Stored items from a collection

◆ ◆ ◆

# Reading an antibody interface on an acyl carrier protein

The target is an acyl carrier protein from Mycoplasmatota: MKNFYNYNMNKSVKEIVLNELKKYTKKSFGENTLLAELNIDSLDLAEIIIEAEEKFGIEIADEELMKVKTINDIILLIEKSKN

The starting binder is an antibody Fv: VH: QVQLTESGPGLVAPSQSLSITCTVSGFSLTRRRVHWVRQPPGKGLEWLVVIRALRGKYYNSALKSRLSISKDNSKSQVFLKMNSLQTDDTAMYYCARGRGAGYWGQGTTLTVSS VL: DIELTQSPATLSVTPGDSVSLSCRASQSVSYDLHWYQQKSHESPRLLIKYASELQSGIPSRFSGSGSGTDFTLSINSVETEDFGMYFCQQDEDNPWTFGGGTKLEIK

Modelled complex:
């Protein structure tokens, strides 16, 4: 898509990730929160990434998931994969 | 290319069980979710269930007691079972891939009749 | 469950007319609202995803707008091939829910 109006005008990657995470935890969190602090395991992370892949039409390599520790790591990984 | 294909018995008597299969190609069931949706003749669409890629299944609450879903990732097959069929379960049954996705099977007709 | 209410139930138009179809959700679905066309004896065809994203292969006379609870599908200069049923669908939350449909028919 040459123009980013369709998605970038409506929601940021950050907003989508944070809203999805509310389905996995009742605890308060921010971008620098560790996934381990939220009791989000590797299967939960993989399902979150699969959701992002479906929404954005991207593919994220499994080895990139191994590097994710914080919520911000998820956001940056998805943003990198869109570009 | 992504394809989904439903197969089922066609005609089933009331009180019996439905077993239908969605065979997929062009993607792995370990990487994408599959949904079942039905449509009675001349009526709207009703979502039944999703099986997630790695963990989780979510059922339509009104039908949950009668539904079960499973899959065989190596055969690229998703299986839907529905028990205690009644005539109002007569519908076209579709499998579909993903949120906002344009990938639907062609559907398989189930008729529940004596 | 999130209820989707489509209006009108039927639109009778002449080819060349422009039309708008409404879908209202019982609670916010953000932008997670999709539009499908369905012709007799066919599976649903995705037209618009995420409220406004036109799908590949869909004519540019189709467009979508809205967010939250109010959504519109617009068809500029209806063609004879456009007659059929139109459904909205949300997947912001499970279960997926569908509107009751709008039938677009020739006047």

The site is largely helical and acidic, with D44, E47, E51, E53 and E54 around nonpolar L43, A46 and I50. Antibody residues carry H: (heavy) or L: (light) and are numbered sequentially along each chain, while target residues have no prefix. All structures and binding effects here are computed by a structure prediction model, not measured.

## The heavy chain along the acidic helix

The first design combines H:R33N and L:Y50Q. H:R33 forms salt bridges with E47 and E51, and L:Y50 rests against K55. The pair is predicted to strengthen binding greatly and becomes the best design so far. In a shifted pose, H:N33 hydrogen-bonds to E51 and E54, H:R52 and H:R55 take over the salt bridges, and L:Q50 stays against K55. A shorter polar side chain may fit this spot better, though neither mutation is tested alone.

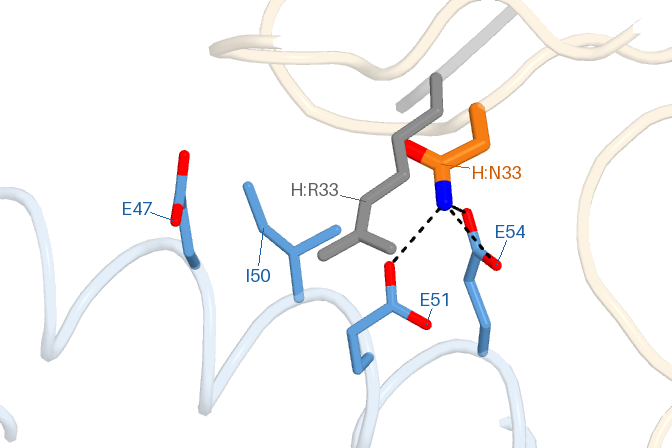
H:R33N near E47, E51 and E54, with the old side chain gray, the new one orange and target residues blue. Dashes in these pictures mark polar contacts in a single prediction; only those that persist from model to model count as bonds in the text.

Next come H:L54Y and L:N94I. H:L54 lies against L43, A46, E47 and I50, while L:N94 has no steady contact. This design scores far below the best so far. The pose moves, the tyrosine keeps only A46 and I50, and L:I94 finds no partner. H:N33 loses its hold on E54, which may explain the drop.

◆ ◆ ◆

INSTRUCTIONS TO FOLLOW: Set down, exactly as they appear, the lines above from the first one to the line that holds "The target is", both included, please, and no others.

YOUR RESPONSE:
# Reading an antibody interface on an acyl carrier protein

The target is an acyl carrier protein from Mycoplasmatota: MKNFYNYNMNKSVKEIVLNELKKYTKKSFGENTLLAELNIDSLDLAEIIIEAEEKFGIEIADEELMKVKTINDIILLIEKSKN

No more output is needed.